When to use the model

The level of detail and uncertainty in a DFN model is related to where a field is within the overall development life cycle. For exploration prospects, the DFN model is populated based on geologic understanding, geophysical and reconnaissance data, and analog fields. For fields in early stages of development, this can be supplemented by 2-D seismic, wireline geophysics, and fracture image logs. Mature fields can be modeled in detail, integrating the full range of geologic, geophysical, and hydrodynamic data.

Tributary drainage volume calculations can be determined for each well by identifying the connected stimulated fracture population for each frac stage.

Because the DFN hydraulic fracture modeling approach uses a rule-based approach, it can simulate the propagation of hundreds of hydro-fracs per hour while honoring the in situ stress; rock fabric; and frac specifications such as pressure, flow rate, skin condition, and duration. By using fracture cluster and network analysis tools, these simulations can be rapidly searched to determine the interaction between natural and hydraulic fractures and therefore predict the path of frac fluid and proppant. DFN hydraulic fracture modeling determines the state of stress on each fracture to evaluate the potential for shear or tensile failure of each natural fracture that takes frac fluids. The aperture and permeability of these critically stressed fractures can then be adjusted, accounting for both the shearing of natural fractures and the effect of proppant intrusion.
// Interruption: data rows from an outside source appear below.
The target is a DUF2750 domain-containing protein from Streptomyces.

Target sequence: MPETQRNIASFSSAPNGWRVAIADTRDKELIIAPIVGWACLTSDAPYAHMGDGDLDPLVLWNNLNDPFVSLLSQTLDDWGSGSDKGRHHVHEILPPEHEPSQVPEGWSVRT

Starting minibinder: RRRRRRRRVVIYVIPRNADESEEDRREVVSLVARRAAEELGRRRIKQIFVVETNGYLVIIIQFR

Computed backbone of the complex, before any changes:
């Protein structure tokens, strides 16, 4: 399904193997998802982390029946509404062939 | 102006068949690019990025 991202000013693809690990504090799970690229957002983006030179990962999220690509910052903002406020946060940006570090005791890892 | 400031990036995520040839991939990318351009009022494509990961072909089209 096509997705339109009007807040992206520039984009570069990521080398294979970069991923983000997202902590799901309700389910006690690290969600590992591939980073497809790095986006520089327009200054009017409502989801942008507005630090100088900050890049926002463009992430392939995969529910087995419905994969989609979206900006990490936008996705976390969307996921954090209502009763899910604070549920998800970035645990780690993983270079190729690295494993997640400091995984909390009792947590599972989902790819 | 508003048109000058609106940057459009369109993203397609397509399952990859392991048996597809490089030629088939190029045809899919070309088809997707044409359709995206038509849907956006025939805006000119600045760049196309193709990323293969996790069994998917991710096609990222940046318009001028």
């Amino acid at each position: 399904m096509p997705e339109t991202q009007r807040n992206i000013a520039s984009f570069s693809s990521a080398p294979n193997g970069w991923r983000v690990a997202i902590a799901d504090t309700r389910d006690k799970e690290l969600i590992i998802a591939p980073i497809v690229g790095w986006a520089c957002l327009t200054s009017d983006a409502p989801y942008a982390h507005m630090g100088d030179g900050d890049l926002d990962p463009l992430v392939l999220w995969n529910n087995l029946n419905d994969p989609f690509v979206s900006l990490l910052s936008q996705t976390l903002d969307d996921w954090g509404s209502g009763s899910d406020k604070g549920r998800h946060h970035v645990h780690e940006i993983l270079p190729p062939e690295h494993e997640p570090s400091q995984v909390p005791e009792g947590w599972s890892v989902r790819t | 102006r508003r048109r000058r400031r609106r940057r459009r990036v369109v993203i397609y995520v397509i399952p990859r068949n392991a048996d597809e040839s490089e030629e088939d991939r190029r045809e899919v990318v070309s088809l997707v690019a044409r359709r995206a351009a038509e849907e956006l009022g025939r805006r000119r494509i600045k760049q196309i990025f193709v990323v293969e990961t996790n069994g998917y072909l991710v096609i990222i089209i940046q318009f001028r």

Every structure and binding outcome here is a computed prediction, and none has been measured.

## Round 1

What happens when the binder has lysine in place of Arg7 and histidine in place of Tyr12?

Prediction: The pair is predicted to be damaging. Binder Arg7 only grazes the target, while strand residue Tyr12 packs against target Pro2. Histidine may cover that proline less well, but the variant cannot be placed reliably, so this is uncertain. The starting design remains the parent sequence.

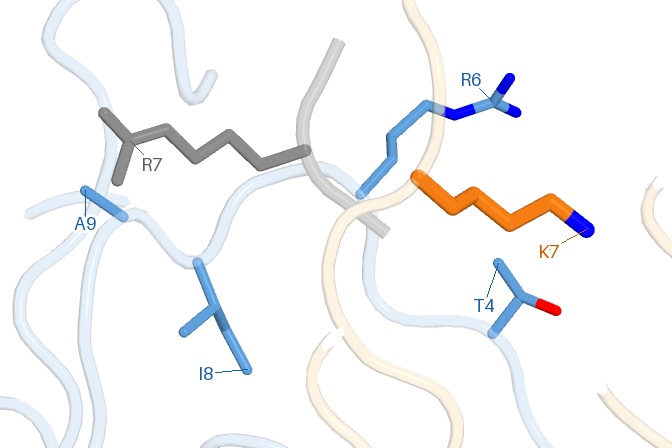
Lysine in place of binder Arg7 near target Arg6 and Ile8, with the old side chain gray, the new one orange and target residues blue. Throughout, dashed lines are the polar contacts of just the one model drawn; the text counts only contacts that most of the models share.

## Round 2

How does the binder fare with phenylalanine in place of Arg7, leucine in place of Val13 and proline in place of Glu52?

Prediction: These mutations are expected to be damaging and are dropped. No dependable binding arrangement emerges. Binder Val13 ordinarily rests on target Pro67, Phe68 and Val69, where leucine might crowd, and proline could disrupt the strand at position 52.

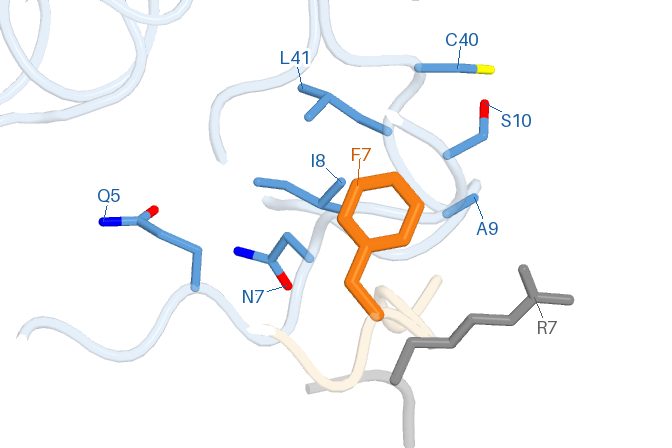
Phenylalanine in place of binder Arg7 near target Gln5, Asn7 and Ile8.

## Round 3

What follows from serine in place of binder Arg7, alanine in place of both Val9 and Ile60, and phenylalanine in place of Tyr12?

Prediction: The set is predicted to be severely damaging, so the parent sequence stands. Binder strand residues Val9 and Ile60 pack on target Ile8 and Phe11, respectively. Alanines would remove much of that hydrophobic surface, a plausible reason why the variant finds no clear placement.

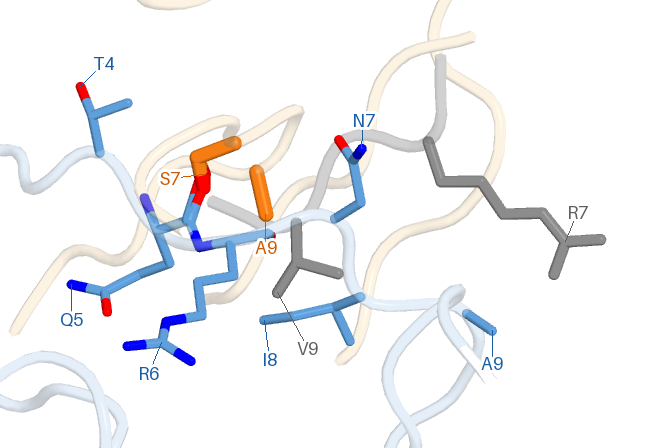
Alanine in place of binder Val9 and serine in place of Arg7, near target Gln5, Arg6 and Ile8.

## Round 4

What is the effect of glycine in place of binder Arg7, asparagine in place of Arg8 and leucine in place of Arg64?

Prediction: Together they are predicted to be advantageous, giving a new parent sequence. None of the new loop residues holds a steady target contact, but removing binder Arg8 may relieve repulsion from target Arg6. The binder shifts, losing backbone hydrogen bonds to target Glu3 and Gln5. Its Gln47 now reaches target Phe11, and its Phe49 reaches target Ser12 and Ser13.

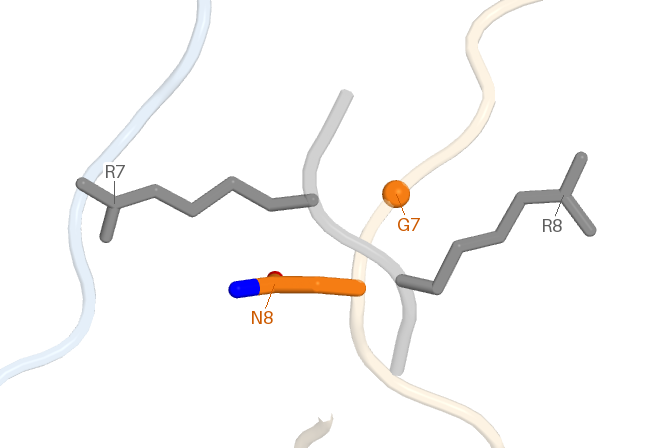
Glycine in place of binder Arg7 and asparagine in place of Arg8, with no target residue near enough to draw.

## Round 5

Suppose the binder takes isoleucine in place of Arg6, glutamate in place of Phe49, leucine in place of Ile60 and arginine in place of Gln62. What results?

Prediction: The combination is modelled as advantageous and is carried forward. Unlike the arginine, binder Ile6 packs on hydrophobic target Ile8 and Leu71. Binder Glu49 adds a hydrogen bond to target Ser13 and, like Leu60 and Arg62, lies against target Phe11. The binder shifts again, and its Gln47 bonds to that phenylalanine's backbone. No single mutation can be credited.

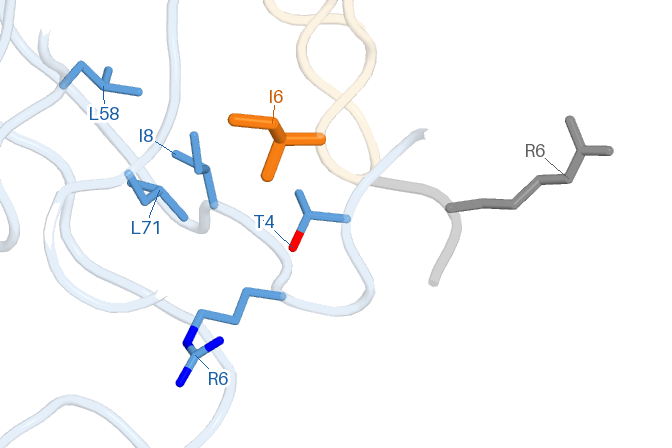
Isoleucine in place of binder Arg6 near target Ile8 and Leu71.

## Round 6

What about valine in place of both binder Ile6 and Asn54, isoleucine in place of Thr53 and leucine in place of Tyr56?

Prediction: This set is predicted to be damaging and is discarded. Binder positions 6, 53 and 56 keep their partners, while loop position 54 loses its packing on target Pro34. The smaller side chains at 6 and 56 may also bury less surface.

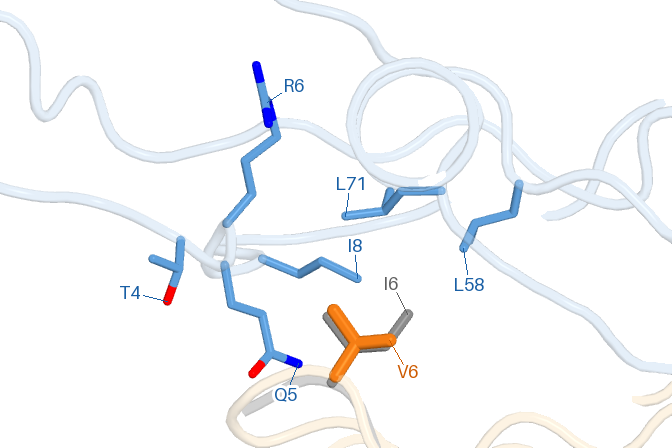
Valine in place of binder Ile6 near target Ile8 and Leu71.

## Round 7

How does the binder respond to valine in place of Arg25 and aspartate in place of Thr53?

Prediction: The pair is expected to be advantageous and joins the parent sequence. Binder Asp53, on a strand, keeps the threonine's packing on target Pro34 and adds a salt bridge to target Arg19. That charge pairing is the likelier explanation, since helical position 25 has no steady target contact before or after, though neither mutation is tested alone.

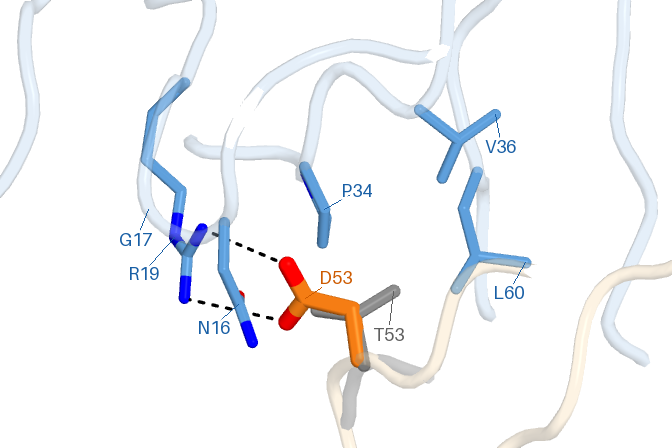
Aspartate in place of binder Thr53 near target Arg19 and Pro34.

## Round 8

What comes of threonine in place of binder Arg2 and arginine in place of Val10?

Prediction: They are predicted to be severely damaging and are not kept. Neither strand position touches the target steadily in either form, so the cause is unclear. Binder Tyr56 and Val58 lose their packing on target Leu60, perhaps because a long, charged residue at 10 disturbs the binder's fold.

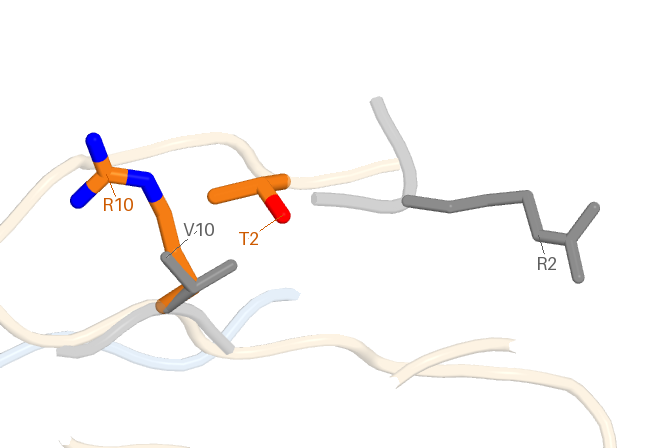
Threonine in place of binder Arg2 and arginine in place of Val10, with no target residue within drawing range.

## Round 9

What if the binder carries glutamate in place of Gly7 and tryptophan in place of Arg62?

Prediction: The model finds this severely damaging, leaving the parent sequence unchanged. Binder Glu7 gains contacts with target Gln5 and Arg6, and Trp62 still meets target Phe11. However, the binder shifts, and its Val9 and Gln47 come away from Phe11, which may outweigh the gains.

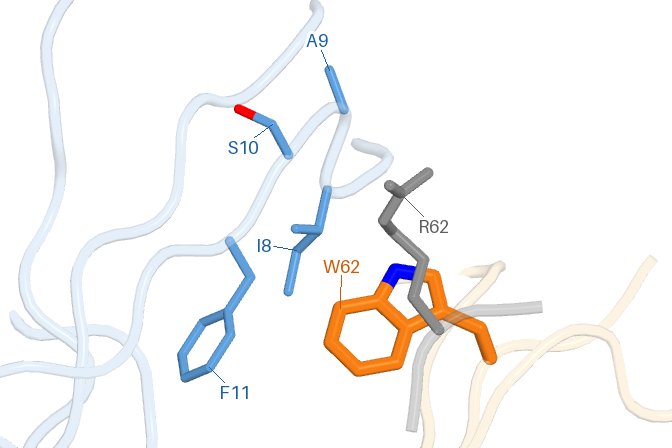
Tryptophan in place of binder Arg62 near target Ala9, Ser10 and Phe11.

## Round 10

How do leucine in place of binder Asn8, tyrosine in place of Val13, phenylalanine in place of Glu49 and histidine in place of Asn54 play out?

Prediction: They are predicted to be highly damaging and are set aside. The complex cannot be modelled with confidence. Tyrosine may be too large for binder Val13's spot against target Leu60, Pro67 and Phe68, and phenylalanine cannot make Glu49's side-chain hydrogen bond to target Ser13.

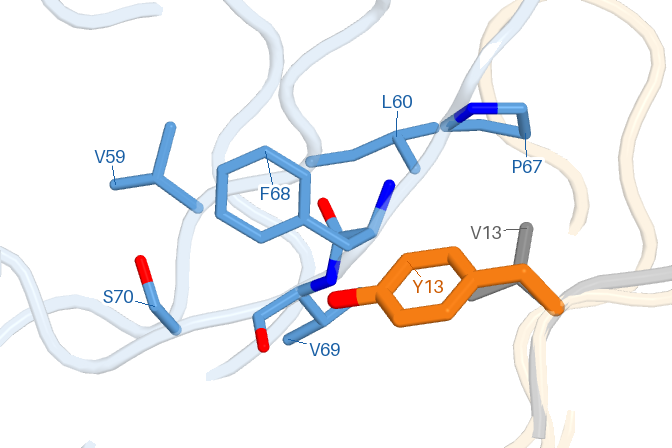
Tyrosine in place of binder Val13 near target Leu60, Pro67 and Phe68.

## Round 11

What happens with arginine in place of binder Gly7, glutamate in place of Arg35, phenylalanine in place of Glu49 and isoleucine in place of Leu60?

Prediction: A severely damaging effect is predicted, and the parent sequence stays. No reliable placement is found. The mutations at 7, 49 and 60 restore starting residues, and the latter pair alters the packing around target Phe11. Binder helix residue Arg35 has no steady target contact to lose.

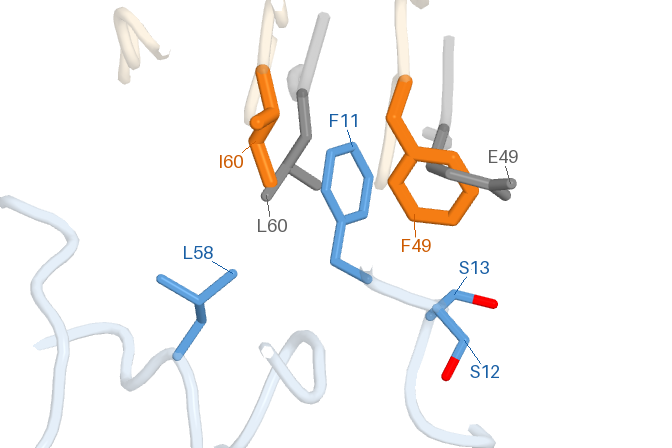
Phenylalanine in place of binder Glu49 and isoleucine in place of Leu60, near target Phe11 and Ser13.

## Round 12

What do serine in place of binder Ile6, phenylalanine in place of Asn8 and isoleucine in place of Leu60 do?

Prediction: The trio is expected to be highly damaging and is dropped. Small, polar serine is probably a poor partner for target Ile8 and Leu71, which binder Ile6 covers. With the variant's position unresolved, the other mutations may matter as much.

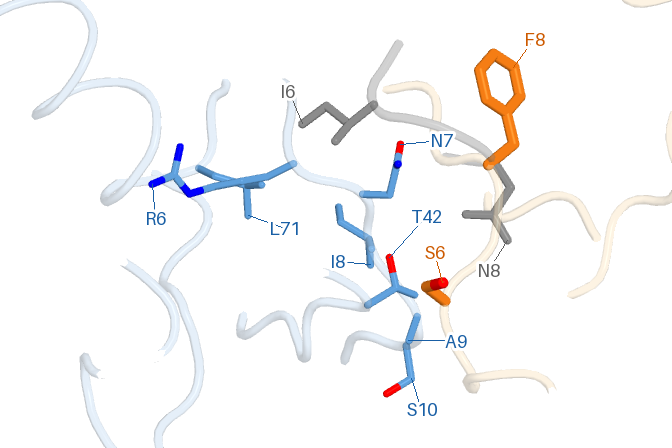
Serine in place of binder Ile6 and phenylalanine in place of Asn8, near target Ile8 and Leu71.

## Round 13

To help calibrate the model, this DFN approach simulates microseismic events by identifying locations within the natural fracture network and the growing hydraulic fractures where the effective stress exceeds the strength, as defined by an appropriate strength criterion. Comparison of patterns of simulated microseismic events to field measurements increases confidence in the DFN approach and allows the tuning of key hydraulic properties as part of the model calibration process. In addition, the DFN hydraulic fracture approach can be confirmed by comparing the results of the stochastic simulation against detailed geomechanical models such as the hybrid finite element/distinct element code, ELFEN.

DFN studies of a number of shale

gas reservoirs have demonstrated three key interactions between natural and hydraulic fractures: Firstly, intersecting natural fractures bleed frac fluid and proppant, substantially reducing the extent of hydraulic fractures. Secondly, natural fractures intersecting the well bore provide a preferential location for hydro-fracs such that hydro-fracs can initially extend from natural fracture locations, extending and improving the connectivity of those fractures. Finally, reactivated natural fractures (i.e, those that take proppant) can extend the drainage depth of the hydraulic fracture beyond the actual hydro-frac. Repeated simulation operation for each frac stage provides a calibrated DFN that can reproduce the observed microseismic data, the tributary drainage volume, and estimated ultimate recovery of the well. This information can then be used to optimize frac designs, well spacing, and well trajectories. The analyses are numerically efficient, so that Monte Carlo

simulation can be used to quantify the uncertainty (p10, p50, p90) of ultimate recovery for alternative development strategies. Proper consideration of natural fracturing is key to successful development of shale and tight gas resources. The DFN-based approach captures the geometry, hydrodynamics, and geomechanics of natural fractures to increase the success of these resources.